- _Work instruction_: Since the pictures are not wanted, copy only the text of every record exactly.

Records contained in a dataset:
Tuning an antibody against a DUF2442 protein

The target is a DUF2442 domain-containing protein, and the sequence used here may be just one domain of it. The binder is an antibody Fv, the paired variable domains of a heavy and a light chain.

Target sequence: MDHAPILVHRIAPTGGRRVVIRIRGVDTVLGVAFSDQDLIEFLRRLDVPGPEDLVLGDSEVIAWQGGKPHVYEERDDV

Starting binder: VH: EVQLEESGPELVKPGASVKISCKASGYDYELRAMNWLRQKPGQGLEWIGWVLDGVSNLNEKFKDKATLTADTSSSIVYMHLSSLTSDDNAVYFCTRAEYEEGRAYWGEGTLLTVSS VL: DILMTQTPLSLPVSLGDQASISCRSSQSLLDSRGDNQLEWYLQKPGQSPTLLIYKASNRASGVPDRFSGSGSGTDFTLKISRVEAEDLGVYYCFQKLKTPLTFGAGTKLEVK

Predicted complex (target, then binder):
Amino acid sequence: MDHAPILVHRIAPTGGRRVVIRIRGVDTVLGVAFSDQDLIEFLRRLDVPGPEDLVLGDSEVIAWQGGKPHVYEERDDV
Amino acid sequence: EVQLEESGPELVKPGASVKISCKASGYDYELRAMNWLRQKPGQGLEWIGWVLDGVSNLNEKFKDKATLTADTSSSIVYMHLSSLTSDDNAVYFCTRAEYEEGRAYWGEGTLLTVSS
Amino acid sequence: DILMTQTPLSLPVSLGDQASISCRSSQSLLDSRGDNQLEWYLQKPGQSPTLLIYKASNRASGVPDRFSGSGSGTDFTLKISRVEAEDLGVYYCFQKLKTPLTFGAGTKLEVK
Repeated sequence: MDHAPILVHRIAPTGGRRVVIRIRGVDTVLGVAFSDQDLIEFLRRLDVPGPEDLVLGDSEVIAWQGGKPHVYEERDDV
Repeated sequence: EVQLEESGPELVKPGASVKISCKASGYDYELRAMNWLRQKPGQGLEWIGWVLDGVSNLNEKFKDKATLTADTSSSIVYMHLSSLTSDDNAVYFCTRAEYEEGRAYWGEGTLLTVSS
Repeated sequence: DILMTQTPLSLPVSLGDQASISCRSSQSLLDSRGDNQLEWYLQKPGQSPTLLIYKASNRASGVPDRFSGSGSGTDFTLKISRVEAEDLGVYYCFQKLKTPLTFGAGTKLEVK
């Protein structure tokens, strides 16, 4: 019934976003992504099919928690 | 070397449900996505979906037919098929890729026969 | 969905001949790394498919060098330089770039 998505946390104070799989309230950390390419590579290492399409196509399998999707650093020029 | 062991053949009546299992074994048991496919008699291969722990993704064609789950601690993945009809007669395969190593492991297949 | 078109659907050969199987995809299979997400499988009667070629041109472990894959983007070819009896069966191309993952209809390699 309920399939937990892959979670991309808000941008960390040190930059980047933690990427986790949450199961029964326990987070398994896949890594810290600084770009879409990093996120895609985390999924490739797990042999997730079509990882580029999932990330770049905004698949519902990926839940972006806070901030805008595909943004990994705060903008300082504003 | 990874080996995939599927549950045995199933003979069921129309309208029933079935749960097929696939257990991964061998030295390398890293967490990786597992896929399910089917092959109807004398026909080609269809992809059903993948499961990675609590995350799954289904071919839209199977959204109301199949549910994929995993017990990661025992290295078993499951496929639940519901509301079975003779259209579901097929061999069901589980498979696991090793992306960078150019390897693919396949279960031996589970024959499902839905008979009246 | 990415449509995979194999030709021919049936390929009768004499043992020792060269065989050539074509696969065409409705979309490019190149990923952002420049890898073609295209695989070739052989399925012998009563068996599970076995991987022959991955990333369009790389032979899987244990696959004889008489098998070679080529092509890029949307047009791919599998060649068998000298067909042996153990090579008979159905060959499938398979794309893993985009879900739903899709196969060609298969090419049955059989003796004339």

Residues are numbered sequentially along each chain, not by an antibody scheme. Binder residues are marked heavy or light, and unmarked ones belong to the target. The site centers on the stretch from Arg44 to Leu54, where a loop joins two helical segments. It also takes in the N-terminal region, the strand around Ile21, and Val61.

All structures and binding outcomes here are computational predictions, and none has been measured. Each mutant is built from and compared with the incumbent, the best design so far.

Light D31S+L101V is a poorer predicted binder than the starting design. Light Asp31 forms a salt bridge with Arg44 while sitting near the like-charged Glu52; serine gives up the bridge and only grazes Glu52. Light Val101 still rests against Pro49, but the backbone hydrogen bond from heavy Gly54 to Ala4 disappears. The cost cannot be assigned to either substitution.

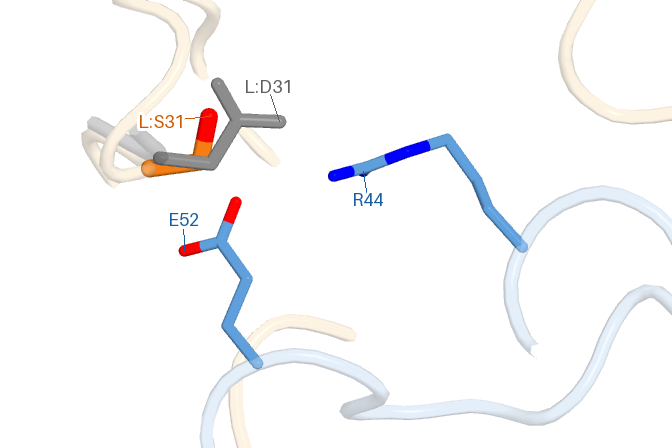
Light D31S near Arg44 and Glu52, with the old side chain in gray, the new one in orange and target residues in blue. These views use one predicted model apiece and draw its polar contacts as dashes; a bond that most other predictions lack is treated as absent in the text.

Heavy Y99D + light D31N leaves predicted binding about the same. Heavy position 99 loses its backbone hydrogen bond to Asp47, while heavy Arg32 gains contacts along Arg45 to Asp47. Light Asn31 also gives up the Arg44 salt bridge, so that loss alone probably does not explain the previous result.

- _Worked solution_:
Tuning an antibody against a DUF2442 protein

The target is a DUF2442 domain-containing protein, and the sequence used here may be just one domain of it. The binder is an antibody Fv, the paired variable domains of a heavy and a light chain.

Target sequence: MDHAPILVHRIAPTGGRRVVIRIRGVDTVLGVAFSDQDLIEFLRRLDVPGPEDLVLGDSEVIAWQGGKPHVYEERDDV

Starting binder: VH: EVQLEESGPELVKPGASVKISCKASGYDYELRAMNWLRQKPGQGLEWIGWVLDGVSNLNEKFKDKATLTADTSSSIVYMHLSSLTSDDNAVYFCTRAEYEEGRAYWGEGTLLTVSS VL: DILMTQTPLSLPVSLGDQASISCRSSQSLLDSRGDNQLEWYLQKPGQSPTLLIYKASNRASGVPDRFSGSGSGTDFTLKISRVEAEDLGVYYCFQKLKTPLTFGAGTKLEVK

Predicted complex (target, then binder):
Amino acid sequence: MDHAPILVHRIAPTGGRRVVIRIRGVDTVLGVAFSDQDLIEFLRRLDVPGPEDLVLGDSEVIAWQGGKPHVYEERDDV
Amino acid sequence: EVQLEESGPELVKPGASVKISCKASGYDYELRAMNWLRQKPGQGLEWIGWVLDGVSNLNEKFKDKATLTADTSSSIVYMHLSSLTSDDNAVYFCTRAEYEEGRAYWGEGTLLTVSS
Amino acid sequence: DILMTQTPLSLPVSLGDQASISCRSSQSLLDSRGDNQLEWYLQKPGQSPTLLIYKASNRASGVPDRFSGSGSGTDFTLKISRVEAEDLGVYYCFQKLKTPLTFGAGTKLEVK
Repeated sequence: MDHAPILVHRIAPTGGRRVVIRIRGVDTVLGVAFSDQDLIEFLRRLDVPGPEDLVLGDSEVIAWQGGKPHVYEERDDV
Repeated sequence: EVQLEESGPELVKPGASVKISCKASGYDYELRAMNWLRQKPGQGLEWIGWVLDGVSNLNEKFKDKATLTADTSSSIVYMHLSSLTSDDNAVYFCTRAEYEEGRAYWGEGTLLTVSS
Repeated sequence: DILMTQTPLSLPVSLGDQASISCRSSQSLLDSRGDNQLEWYLQKPGQSPTLLIYKASNRASGVPDRFSGSGSGTDFTLKISRVEAEDLGVYYCFQKLKTPLTFGAGTKLEVK
């Protein structure tokens, strides 16, 4: 019934976003992504099919928690 | 070397449900996505979906037919098929890729026969 | 969905001949790394498919060098330089770039 998505946390104070799989309230950390390419590579290492399409196509399998999707650093020029 | 062991053949009546299992074994048991496919008699291969722990993704064609789950601690993945009809007669395969190593492991297949 | 078109659907050969199987995809299979997400499988009667070629041109472990894959983007070819009896069966191309993952209809390699 309920399939937990892959979670991309808000941008960390040190930059980047933690990427986790949450199961029964326990987070398994896949890594810290600084770009879409990093996120895609985390999924490739797990042999997730079509990882580029999932990330770049905004698949519902990926839940972006806070901030805008595909943004990994705060903008300082504003 | 990874080996995939599927549950045995199933003979069921129309309208029933079935749960097929696939257990991964061998030295390398890293967490990786597992896929399910089917092959109807004398026909080609269809992809059903993948499961990675609590995350799954289904071919839209199977959204109301199949549910994929995993017990990661025992290295078993499951496929639940519901509301079975003779259209579901097929061999069901589980498979696991090793992306960078150019390897693919396949279960031996589970024959499902839905008979009246 | 990415449509995979194999030709021919049936390929009768004499043992020792060269065989050539074509696969065409409705979309490019190149990923952002420049890898073609295209695989070739052989399925012998009563068996599970076995991987022959991955990333369009790389032979899987244990696959004889008489098998070679080529092509890029949307047009791919599998060649068998000298067909042996153990090579008979159905060959499938398979794309893993985009879900739903899709196969060609298969090419049955059989003796004339």

Residues are numbered sequentially along each chain, not by an antibody scheme. Binder residues are marked heavy or light, and unmarked ones belong to the target. The site centers on the stretch from Arg44 to Leu54, where a loop joins two helical segments. It also takes in the N-terminal region, the strand around Ile21, and Val61.

All structures and binding outcomes here are computational predictions, and none has been measured. Each mutant is built from and compared with the incumbent, the best design so far.

Light D31S+L101V is a poorer predicted binder than the starting design. Light Asp31 forms a salt bridge with Arg44 while sitting near the like-charged Glu52; serine gives up the bridge and only grazes Glu52. Light Val101 still rests against Pro49, but the backbone hydrogen bond from heavy Gly54 to Ala4 disappears. The cost cannot be assigned to either substitution.

Light D31S near Arg44 and Glu52, with the old side chain in gray, the new one in orange and target residues in blue. These views use one predicted model apiece and draw its polar contacts as dashes; a bond that most other predictions lack is treated as absent in the text.

Heavy Y99D + light D31N leaves predicted binding about the same. Heavy position 99 loses its backbone hydrogen bond to Asp47, while heavy Arg32 gains contacts along Arg45 to Asp47. Light Asn31 also gives up the Arg44 salt bridge, so that loss alone probably does not explain the previous result.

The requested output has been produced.